How do you recognize fake antivirus warnings and tech-support scams?

The short answer

Real antivirus never blasts full-screen browser warnings with phone numbers, countdown timers, or payment demands. Those popups are the scam: close the browser tab (or the whole browser), never call the number, and run a scan with your real, installed security software.

The "your computer is infected" popup is one of the most profitable scams on the internet, and it works by mimicking exactly the product category meant to protect you. The tells are consistent: it appears in your browser (real antivirus alerts come from the app, not a website), it shouts urgency with timers and alarm sounds, it shows a phone number (no legitimate vendor asks you to call from a popup), and it wants remote access or payment in gift cards.
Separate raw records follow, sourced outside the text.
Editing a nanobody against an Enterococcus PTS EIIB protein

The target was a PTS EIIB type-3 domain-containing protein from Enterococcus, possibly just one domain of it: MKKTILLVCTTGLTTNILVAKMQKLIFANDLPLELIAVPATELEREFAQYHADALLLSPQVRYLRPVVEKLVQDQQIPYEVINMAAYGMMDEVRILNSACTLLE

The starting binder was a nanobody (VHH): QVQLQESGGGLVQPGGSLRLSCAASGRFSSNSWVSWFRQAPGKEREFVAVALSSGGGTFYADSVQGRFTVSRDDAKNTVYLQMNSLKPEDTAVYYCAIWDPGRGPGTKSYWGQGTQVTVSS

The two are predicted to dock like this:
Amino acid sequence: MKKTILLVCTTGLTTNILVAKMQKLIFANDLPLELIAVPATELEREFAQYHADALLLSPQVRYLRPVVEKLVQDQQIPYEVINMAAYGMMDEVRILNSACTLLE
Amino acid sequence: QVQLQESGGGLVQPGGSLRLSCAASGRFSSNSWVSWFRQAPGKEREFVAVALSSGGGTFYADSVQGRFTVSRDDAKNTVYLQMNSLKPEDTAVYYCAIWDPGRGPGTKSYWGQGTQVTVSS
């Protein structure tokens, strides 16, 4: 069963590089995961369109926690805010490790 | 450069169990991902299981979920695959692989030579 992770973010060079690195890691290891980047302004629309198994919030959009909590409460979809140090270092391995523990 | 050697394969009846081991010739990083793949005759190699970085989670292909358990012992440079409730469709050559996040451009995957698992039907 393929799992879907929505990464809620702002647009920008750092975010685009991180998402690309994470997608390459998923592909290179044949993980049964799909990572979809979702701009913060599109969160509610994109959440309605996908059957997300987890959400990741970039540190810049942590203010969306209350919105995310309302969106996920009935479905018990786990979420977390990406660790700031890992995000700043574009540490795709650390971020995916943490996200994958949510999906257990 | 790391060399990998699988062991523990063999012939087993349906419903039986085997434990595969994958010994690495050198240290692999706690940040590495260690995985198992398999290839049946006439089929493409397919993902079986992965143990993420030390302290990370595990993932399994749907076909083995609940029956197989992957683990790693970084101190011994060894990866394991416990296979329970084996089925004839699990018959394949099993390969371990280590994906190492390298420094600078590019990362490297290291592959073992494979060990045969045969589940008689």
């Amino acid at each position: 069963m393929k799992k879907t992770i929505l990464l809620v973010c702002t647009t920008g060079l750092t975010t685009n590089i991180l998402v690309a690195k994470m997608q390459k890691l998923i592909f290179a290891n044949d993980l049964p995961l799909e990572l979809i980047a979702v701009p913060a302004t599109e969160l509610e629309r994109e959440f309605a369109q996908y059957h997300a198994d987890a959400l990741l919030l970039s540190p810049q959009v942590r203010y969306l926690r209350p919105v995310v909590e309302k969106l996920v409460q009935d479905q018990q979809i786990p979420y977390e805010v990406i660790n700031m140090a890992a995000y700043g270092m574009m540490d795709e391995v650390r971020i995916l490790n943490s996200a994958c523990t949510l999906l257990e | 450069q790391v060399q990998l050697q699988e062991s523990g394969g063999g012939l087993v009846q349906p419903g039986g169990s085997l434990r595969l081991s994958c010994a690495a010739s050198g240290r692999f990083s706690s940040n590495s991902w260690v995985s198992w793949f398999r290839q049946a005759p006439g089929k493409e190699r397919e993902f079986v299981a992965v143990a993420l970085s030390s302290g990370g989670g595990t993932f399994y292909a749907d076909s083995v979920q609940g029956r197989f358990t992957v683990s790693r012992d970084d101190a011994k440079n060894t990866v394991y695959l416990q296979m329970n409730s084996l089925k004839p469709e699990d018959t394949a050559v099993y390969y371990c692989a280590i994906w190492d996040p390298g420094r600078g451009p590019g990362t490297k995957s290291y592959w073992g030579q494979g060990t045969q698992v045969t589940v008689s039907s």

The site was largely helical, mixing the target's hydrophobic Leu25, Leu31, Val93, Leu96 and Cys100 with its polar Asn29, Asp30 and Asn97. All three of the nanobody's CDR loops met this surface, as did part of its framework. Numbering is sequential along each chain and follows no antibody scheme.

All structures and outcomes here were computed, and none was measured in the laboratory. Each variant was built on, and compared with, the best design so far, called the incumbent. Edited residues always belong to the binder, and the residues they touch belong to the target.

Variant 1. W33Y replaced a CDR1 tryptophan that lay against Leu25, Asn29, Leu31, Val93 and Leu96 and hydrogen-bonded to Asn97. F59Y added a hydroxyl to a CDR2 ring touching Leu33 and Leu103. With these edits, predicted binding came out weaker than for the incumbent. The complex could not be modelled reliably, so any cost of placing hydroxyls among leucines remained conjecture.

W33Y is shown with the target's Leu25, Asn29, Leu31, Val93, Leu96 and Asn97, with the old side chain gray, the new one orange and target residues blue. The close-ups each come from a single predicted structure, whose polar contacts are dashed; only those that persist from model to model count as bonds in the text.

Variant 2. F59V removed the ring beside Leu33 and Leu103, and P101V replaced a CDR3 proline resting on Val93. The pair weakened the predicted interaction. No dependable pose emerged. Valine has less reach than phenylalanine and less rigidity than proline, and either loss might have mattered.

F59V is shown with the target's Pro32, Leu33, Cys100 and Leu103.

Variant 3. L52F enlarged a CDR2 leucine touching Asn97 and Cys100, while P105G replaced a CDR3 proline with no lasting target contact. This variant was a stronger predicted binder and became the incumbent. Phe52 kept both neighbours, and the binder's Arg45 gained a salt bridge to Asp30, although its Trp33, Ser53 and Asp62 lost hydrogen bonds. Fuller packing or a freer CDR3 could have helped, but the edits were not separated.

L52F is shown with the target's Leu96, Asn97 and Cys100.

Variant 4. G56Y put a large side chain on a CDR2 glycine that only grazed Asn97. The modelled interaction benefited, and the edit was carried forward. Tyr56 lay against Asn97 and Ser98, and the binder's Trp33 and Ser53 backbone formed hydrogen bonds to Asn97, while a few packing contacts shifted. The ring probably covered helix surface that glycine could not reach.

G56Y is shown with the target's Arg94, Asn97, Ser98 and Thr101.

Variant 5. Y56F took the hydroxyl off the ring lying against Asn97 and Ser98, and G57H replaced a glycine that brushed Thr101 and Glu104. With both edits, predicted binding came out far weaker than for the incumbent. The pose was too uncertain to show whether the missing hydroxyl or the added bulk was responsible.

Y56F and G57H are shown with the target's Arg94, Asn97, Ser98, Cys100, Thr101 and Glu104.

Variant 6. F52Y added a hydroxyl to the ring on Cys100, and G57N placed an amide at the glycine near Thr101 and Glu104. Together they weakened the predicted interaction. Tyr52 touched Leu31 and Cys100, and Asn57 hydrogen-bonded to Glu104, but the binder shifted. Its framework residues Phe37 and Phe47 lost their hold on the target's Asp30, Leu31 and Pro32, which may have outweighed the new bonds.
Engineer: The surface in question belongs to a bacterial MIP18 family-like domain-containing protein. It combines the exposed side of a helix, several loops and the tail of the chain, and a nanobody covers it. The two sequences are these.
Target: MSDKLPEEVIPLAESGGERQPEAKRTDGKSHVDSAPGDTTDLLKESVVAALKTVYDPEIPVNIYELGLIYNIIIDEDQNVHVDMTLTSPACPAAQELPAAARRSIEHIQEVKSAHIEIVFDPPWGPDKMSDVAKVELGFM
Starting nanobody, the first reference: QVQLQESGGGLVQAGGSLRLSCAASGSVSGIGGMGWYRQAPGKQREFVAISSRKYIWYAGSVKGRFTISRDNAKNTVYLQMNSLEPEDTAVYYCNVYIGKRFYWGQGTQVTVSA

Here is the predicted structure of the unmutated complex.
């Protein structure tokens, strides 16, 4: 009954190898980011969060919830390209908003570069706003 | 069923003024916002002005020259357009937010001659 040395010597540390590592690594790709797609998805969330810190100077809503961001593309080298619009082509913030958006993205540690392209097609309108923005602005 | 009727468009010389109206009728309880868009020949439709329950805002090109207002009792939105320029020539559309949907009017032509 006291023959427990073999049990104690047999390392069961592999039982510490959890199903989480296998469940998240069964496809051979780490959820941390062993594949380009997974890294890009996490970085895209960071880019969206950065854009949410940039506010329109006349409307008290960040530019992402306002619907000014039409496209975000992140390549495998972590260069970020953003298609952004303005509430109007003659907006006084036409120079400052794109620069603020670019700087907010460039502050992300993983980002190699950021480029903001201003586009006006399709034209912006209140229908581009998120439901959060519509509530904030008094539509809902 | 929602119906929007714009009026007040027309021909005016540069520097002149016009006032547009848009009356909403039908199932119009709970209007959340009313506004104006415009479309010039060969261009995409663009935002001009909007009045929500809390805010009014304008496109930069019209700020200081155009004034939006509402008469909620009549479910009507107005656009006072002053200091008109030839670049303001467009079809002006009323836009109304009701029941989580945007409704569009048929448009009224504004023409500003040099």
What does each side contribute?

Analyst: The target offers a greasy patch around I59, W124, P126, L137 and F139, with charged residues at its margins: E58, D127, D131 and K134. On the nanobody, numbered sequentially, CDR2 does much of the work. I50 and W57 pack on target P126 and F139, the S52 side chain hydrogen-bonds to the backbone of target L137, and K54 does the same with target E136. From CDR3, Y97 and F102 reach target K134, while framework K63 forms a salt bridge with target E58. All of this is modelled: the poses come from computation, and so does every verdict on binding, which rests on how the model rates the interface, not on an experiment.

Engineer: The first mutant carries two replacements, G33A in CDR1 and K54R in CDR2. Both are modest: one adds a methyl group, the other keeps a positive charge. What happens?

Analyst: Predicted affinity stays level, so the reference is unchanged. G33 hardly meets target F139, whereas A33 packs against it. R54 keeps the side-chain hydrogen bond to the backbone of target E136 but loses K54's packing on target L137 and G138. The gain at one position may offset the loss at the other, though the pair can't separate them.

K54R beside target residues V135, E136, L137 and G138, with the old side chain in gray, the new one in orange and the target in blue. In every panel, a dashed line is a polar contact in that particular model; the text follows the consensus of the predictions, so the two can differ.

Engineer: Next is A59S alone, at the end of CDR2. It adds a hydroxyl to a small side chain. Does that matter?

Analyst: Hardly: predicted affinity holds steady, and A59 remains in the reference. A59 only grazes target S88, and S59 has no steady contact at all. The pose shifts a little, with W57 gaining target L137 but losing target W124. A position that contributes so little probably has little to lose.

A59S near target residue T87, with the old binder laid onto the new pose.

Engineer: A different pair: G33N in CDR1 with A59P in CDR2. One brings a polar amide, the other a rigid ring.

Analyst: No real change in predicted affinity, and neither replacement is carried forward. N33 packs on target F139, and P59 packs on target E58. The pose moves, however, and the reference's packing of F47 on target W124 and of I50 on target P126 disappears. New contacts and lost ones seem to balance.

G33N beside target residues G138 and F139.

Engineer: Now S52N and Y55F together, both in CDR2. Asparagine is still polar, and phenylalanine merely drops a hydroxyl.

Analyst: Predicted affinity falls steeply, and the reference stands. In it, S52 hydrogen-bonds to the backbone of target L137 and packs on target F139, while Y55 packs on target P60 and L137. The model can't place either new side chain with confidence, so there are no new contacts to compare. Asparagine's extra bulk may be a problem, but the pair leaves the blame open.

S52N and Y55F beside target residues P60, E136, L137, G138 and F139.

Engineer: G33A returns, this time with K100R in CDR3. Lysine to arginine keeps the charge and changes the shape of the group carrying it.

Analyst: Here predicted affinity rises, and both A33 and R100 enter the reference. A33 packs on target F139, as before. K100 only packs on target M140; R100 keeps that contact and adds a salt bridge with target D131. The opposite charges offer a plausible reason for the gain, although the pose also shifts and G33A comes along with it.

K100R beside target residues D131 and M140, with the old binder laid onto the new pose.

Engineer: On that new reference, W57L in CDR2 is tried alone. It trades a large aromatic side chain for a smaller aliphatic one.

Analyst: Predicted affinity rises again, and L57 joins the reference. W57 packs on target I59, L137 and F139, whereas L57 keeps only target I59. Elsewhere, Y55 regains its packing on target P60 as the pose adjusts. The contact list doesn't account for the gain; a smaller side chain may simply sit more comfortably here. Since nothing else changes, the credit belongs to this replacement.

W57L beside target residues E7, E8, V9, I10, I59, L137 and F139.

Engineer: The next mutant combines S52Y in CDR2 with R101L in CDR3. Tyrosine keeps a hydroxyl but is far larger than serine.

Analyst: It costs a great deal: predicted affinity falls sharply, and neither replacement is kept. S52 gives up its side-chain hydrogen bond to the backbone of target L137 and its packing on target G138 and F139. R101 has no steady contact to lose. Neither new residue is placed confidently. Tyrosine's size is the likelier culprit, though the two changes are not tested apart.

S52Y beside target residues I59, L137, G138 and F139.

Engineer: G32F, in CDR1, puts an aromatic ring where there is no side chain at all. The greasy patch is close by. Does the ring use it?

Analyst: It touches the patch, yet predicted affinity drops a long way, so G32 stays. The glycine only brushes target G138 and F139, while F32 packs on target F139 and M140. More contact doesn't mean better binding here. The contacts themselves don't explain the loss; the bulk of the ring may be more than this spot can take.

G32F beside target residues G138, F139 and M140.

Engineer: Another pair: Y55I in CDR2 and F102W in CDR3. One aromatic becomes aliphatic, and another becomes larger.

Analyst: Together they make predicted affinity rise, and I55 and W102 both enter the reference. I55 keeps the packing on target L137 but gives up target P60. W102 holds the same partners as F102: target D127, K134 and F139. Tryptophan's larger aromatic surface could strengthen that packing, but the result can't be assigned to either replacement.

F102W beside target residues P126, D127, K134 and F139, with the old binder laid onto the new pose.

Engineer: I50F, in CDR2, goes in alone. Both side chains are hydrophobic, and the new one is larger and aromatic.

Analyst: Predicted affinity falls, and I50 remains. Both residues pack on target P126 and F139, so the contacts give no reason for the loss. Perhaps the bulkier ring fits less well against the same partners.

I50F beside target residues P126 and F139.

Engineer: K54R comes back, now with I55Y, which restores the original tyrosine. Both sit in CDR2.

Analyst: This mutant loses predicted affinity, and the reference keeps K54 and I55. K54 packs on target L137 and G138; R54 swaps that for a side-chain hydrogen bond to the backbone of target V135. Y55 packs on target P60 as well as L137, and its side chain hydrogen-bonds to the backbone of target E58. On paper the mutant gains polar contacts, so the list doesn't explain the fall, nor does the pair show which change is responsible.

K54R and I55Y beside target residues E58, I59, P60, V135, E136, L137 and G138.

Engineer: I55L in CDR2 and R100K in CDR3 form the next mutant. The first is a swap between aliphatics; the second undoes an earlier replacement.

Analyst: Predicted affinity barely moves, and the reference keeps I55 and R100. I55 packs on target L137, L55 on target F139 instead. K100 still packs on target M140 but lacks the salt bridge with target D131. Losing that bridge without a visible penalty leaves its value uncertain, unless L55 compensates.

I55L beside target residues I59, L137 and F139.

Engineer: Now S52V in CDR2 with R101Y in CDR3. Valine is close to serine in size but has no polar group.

The right response is anticlimactic: close the tab, or if it has hijacked the window, close the browser via Task Manager (Ctrl+Shift+Esc). Do not call, do not click "remove infections", do not install anything it offers. Then, for peace of mind, run a scan with your actual security software; Malwarebytes is excellent at sweeping out the adware that often spawns these pages.

Warn the people around you, because these scams target the less technical: real companies never cold-call about infections, never demand gift cards, and never need remote access to "fix" a home PC out of the blue. One family conversation prevents more damage than any software.